G
Guest
·Hello anyone!
This is all very new to me. I came across this web site by accident and it's been on my mind all day. I never knew this Community existed and reading through the symptoms I can finally make some sense of myself.
As far as I can remember I have always had a fight with 'what reality is' and trying to hold on to it. I suppose, as with many others, it started as a young child, an unhappy child and not miserable as I was often referred to. Without the help or understanding of Adults around you the whole thing just seems to manifest so that my teenage years were unbearable. I inevitably discovered alcohol as a way to nullify my mind which turned me into an alcoholic by the age of 19. But the worst was still to come as I went through a faze of messing around with LSD, that really blew my mind to bits, not advisable to anyone least of all to someone who already has a distorted take on reality. I still suffer from flashbacks to this day, I learn to live with it but can't help wondering that if this is how the rest of my life is going to feel, I may as well give in now. Iv'e been to counsellours and psychiatrists but they dont seem to grasp the severity of just how hard it is or maybe I am not explaining myself to well. I recently underwent an alcohol detox in hospital and have been sober for six months but without that crutch I'm more exposed to my illness than is bearable.
It would be helpful if others could tell me if they identify with such feelings
as: tightening of the skin around the head and neck and a need to constantly touch or hold the head or face as if to feel more secure.
recurring thought that all my thoughts will suddenly drain away and the mind will go blank forever.
when attempting to sleep I feel that the room is growing larger and I am shrinking or vice versa
people or places that I have known for years can suddenly seem like strangers or that I've never been before
a great sense of dread and fear that something evil and horrific is about to happen
objects that move seem to leave a trail or imprint negative images in their wake
burning sensations behind the eye
I could go on forever but if this makes sense with anyone then I would appreciate some response.
Good luck and take care everyone.
Apologies for the spelling and grammar as I am having an off day.
This is all very new to me. I came across this web site by accident and it's been on my mind all day. I never knew this Community existed and reading through the symptoms I can finally make some sense of myself.

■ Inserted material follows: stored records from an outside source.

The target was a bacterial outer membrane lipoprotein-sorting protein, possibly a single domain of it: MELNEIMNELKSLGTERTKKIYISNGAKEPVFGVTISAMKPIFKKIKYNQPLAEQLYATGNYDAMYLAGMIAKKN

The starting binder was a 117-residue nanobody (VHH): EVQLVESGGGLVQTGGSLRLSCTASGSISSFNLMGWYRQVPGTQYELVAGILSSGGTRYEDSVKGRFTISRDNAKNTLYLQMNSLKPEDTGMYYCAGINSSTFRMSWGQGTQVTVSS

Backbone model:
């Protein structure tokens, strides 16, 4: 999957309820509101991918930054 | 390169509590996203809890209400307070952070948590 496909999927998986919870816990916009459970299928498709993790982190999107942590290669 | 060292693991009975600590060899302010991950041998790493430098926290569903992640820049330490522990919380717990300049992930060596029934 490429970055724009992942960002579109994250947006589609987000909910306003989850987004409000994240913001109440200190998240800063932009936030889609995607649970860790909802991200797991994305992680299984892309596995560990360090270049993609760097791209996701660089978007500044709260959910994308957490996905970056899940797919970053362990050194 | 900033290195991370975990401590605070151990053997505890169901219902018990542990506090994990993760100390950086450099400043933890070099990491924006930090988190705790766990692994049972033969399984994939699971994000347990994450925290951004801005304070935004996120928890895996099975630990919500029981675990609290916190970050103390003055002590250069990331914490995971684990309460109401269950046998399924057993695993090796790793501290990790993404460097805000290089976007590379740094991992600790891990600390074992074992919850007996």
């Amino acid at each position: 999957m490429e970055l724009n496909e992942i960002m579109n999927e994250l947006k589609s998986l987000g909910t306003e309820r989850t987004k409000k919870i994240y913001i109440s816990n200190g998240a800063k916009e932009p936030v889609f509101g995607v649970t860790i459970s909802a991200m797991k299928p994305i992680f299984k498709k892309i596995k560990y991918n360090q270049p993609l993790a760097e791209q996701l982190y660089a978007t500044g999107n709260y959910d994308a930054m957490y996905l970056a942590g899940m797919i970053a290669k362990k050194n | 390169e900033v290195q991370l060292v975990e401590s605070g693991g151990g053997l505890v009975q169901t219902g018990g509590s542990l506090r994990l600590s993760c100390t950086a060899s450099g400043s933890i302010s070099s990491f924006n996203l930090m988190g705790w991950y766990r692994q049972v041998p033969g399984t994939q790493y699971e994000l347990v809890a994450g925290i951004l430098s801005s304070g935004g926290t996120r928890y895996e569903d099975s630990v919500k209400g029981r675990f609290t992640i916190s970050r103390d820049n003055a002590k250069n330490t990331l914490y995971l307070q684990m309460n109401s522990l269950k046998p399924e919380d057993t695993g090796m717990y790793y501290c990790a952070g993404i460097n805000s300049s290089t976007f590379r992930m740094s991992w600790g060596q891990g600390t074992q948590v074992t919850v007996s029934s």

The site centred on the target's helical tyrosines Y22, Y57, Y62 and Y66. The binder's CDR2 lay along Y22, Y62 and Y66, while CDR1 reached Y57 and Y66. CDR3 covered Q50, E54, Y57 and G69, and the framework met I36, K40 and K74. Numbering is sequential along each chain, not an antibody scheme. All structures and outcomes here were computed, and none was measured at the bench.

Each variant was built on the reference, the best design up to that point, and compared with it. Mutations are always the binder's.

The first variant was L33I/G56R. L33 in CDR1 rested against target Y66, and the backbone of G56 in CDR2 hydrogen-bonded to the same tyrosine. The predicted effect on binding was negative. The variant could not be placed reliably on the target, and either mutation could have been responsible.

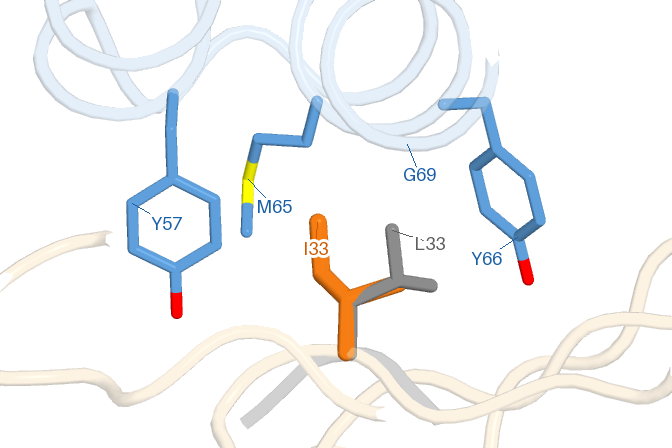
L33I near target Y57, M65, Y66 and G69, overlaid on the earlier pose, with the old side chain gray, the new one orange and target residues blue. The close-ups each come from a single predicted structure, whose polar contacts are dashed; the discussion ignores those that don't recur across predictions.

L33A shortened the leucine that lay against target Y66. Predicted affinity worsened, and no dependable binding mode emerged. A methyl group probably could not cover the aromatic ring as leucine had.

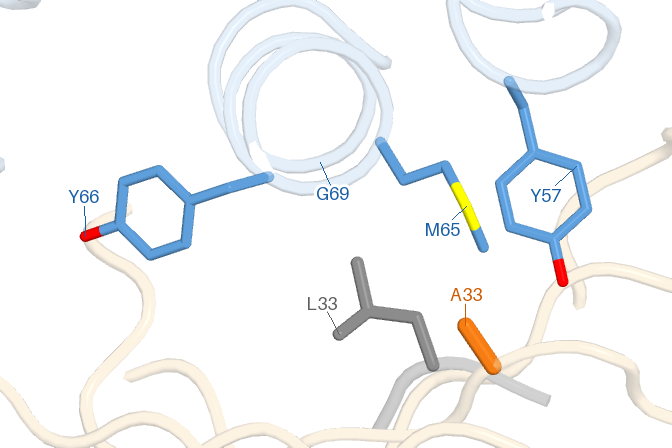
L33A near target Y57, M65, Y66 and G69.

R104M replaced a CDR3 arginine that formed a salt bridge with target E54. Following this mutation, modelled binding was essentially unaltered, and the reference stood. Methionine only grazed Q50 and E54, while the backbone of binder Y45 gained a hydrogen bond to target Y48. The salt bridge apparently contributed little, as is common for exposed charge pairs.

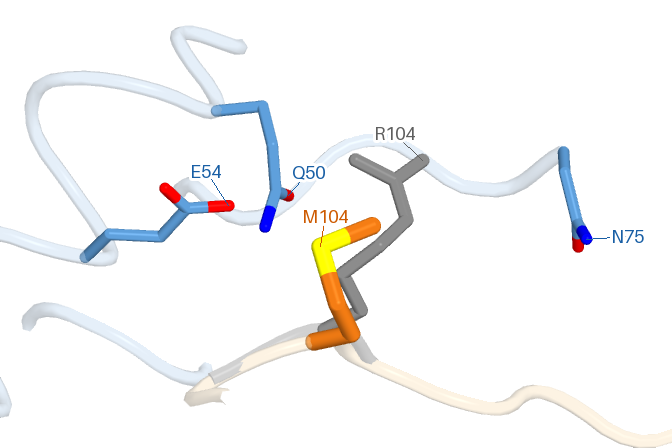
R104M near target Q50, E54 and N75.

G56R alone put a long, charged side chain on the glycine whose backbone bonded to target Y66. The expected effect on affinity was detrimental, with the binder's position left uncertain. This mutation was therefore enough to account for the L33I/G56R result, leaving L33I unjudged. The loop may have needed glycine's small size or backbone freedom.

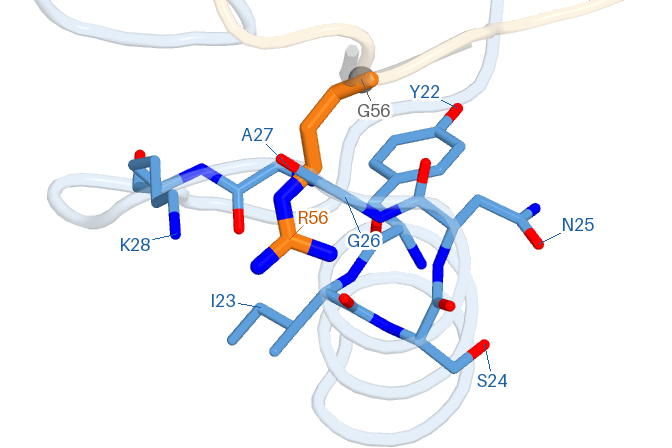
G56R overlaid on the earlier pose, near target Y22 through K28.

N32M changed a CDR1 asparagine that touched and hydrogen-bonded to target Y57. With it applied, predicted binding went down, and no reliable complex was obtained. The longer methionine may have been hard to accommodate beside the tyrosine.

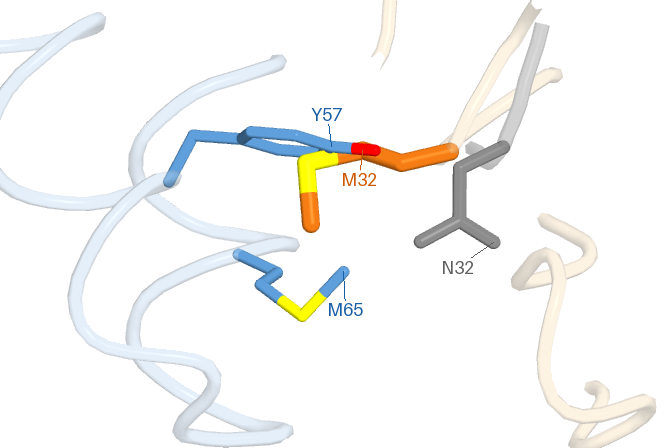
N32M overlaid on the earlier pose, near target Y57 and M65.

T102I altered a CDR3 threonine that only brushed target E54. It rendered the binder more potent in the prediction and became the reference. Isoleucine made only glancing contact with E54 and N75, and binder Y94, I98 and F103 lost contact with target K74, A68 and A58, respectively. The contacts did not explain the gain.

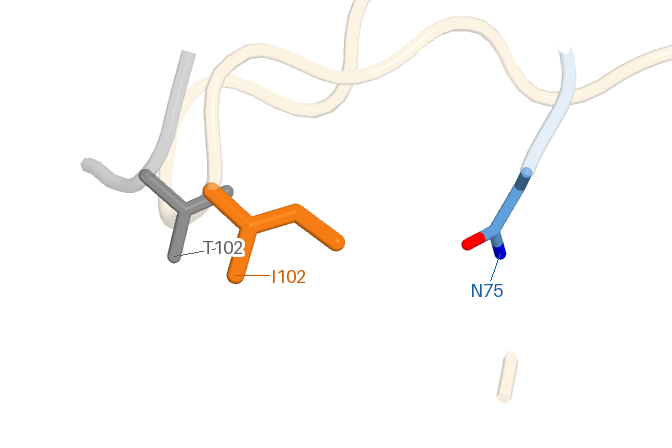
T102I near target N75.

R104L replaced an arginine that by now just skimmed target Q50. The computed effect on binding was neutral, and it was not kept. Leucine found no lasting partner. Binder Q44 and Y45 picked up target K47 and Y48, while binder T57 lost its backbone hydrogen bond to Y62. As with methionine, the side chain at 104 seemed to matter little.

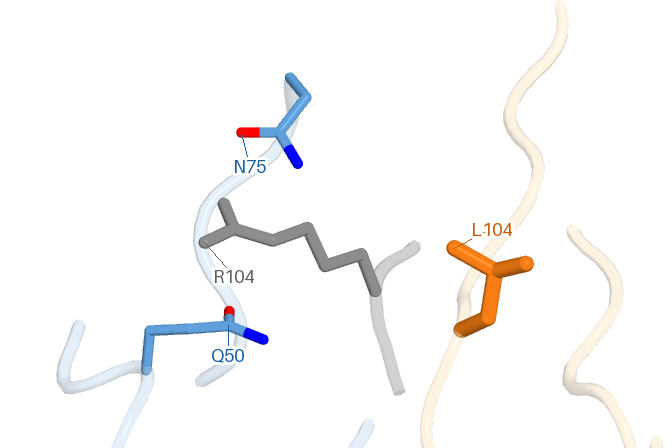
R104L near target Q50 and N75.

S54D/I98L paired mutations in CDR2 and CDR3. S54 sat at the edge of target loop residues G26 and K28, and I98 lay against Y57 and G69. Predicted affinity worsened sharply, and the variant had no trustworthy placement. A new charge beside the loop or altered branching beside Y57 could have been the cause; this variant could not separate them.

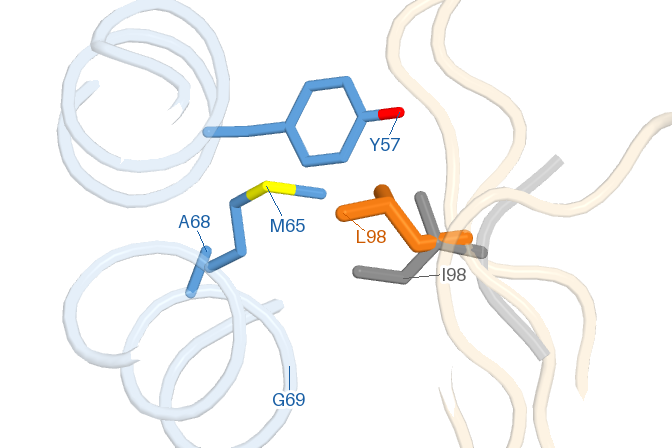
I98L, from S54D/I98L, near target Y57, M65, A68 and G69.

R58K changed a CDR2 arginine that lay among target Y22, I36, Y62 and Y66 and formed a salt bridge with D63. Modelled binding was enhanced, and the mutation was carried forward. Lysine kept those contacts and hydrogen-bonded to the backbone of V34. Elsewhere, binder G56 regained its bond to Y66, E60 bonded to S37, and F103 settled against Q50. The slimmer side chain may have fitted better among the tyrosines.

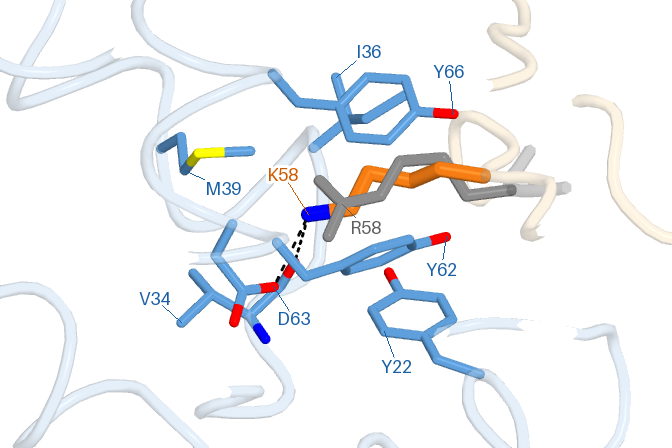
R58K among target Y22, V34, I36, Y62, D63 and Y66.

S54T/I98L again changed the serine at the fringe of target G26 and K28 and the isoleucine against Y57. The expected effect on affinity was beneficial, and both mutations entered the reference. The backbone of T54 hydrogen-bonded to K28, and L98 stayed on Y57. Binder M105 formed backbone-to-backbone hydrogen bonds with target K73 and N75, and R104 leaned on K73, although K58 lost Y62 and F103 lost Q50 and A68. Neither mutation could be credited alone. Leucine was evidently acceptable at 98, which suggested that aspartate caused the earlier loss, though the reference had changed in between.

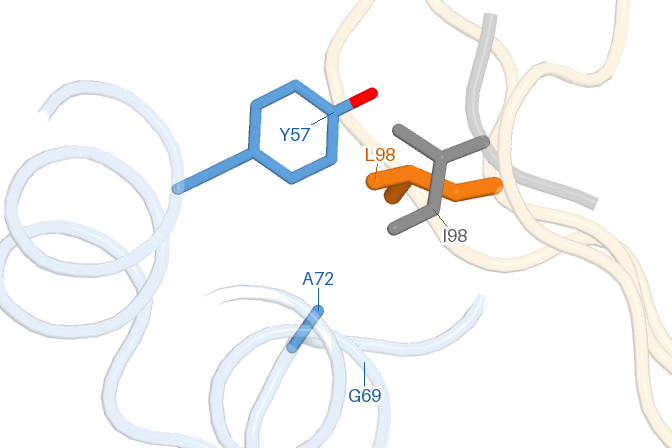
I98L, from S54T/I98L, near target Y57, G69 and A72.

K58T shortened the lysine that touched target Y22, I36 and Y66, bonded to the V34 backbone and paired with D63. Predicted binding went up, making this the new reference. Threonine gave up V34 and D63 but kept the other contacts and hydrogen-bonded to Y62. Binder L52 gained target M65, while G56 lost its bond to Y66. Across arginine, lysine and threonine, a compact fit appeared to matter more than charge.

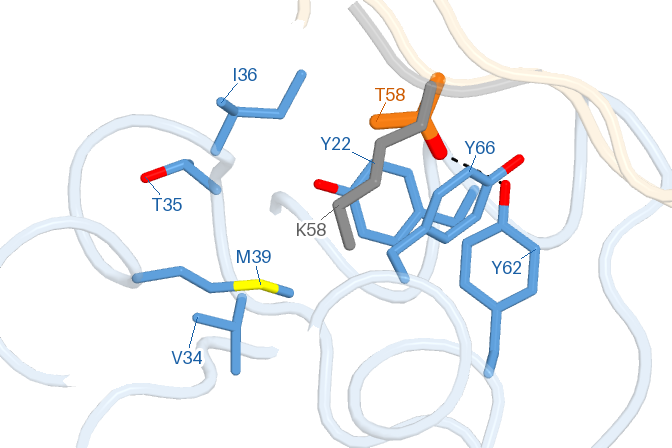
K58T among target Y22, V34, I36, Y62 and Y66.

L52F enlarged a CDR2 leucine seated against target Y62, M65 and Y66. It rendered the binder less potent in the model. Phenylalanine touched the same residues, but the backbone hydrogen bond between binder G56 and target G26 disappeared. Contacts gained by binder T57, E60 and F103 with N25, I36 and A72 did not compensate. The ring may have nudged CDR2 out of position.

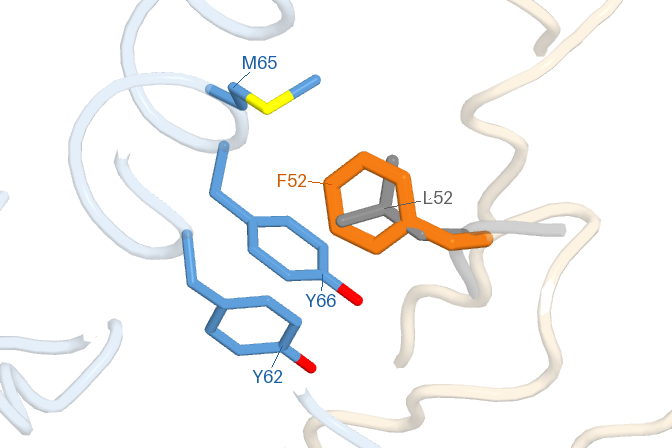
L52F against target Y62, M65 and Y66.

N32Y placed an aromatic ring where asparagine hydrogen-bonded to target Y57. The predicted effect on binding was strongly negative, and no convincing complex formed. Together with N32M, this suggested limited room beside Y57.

As far as I can remember I have always had a fight with 'what reality is' and trying to hold on to it. I suppose, as with many others, it started as a young child, an unhappy child and not miserable as I was often referred to. Without the help or understanding of Adults around you the whole thing just seems to manifest so that my teenage years were unbearable. I inevitably discovered alcohol as a way to nullify my mind which turned me into an alcoholic by the age of 19. But the worst was still to come as I went through a faze of messing around with LSD, that really blew my mind to bits, not advisable to anyone least of all to someone who already has a distorted take on reality. I still suffer from flashbacks to this day, I learn to live with it but can't help wondering that if this is how the rest of my life is going to feel, I may as well give in now. Iv'e been to counsellours and psychiatrists but they dont seem to grasp the severity of just how hard it is or maybe I am not explaining myself to well. I recently underwent an alcohol detox in hospital and have been sober for six months but without that crutch I'm more exposed to my illness than is bearable.
It would be helpful if others could tell me if they identify with such feelings
as: tightening of the skin around the head and neck and a need to constantly touch or hold the head or face as if to feel more secure.
recurring thought that all my thoughts will suddenly drain away and the mind will go blank forever.
when attempting to sleep I feel that the room is growing larger and I am shrinking or vice versa
people or places that I have known for years can suddenly seem like strangers or that I've never been before
a great sense of dread and fear that something evil and horrific is about to happen
objects that move seem to leave a trail or imprint negative images in their wake
burning sensations behind the eye
I could go on forever but if this makes sense with anyone then I would appreciate some response.
Good luck and take care everyone.
Apologies for the spelling and grammar as I am having an off day.